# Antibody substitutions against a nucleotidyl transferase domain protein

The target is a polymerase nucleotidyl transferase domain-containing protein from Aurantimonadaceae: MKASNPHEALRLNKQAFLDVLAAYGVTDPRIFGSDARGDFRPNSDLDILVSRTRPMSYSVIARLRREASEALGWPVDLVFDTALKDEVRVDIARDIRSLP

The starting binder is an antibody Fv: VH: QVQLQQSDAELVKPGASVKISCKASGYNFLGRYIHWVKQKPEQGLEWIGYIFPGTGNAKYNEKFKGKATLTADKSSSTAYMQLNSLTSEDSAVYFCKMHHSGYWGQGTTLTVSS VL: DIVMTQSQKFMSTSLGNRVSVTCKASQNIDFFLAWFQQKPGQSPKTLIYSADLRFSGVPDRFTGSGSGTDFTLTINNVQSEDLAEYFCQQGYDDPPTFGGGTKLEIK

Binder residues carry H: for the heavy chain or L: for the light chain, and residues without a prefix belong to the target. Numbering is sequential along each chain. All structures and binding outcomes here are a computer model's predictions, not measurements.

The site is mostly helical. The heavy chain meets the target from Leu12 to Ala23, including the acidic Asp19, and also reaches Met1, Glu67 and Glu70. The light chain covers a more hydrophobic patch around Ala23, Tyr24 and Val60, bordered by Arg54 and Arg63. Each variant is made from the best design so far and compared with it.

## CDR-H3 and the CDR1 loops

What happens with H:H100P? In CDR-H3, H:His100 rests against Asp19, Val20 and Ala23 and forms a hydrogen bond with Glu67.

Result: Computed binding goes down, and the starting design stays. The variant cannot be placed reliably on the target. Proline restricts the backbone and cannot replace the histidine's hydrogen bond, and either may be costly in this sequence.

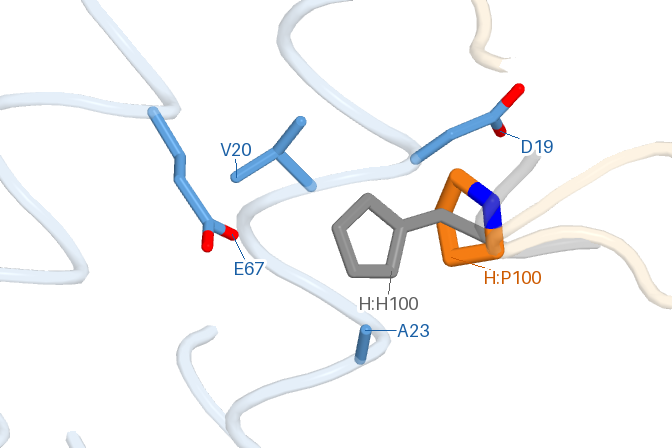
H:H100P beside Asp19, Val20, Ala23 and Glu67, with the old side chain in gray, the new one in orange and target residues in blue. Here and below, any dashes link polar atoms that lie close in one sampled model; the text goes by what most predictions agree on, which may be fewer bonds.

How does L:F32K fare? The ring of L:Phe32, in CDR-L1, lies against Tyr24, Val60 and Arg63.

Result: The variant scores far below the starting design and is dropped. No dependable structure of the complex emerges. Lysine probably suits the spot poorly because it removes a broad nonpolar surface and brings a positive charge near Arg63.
+++++
## Task brief:
Each entry above should be given again exactly, with its pictures omitted.

## Solution:
# Antibody substitutions against a nucleotidyl transferase domain protein

The target is a polymerase nucleotidyl transferase domain-containing protein from Aurantimonadaceae: MKASNPHEALRLNKQAFLDVLAAYGVTDPRIFGSDARGDFRPNSDLDILVSRTRPMSYSVIARLRREASEALGWPVDLVFDTALKDEVRVDIARDIRSLP

The starting binder is an antibody Fv: VH: QVQLQQSDAELVKPGASVKISCKASGYNFLGRYIHWVKQKPEQGLEWIGYIFPGTGNAKYNEKFKGKATLTADKSSSTAYMQLNSLTSEDSAVYFCKMHHSGYWGQGTTLTVSS VL: DIVMTQSQKFMSTSLGNRVSVTCKASQNIDFFLAWFQQKPGQSPKTLIYSADLRFSGVPDRFTGSGSGTDFTLTINNVQSEDLAEYFCQQGYDDPPTFGGGTKLEIK

Binder residues carry H: for the heavy chain or L: for the light chain, and residues without a prefix belong to the target. Numbering is sequential along each chain. All structures and binding outcomes here are a computer model's predictions, not measurements.

The site is mostly helical. The heavy chain meets the target from Leu12 to Ala23, including the acidic Asp19, and also reaches Met1, Glu67 and Glu70. The light chain covers a more hydrophobic patch around Ala23, Tyr24 and Val60, bordered by Arg54 and Arg63. Each variant is made from the best design so far and compared with it.

## CDR-H3 and the CDR1 loops

What happens with H:H100P? In CDR-H3, H:His100 rests against Asp19, Val20 and Ala23 and forms a hydrogen bond with Glu67.

Result: Computed binding goes down, and the starting design stays. The variant cannot be placed reliably on the target. Proline restricts the backbone and cannot replace the histidine's hydrogen bond, and either may be costly in this sequence.

H:H100P beside Asp19, Val20, Ala23 and Glu67, with the old side chain in gray, the new one in orange and target residues in blue. Here and below, any dashes link polar atoms that lie close in one sampled model; the text goes by what most predictions agree on, which may be fewer bonds.

How does L:F32K fare? The ring of L:Phe32, in CDR-L1, lies against Tyr24, Val60 and Arg63.

Result: The variant scores far below the starting design and is dropped. No dependable structure of the complex emerges. Lysine probably suits the spot poorly because it removes a broad nonpolar surface and brings a positive charge near Arg63.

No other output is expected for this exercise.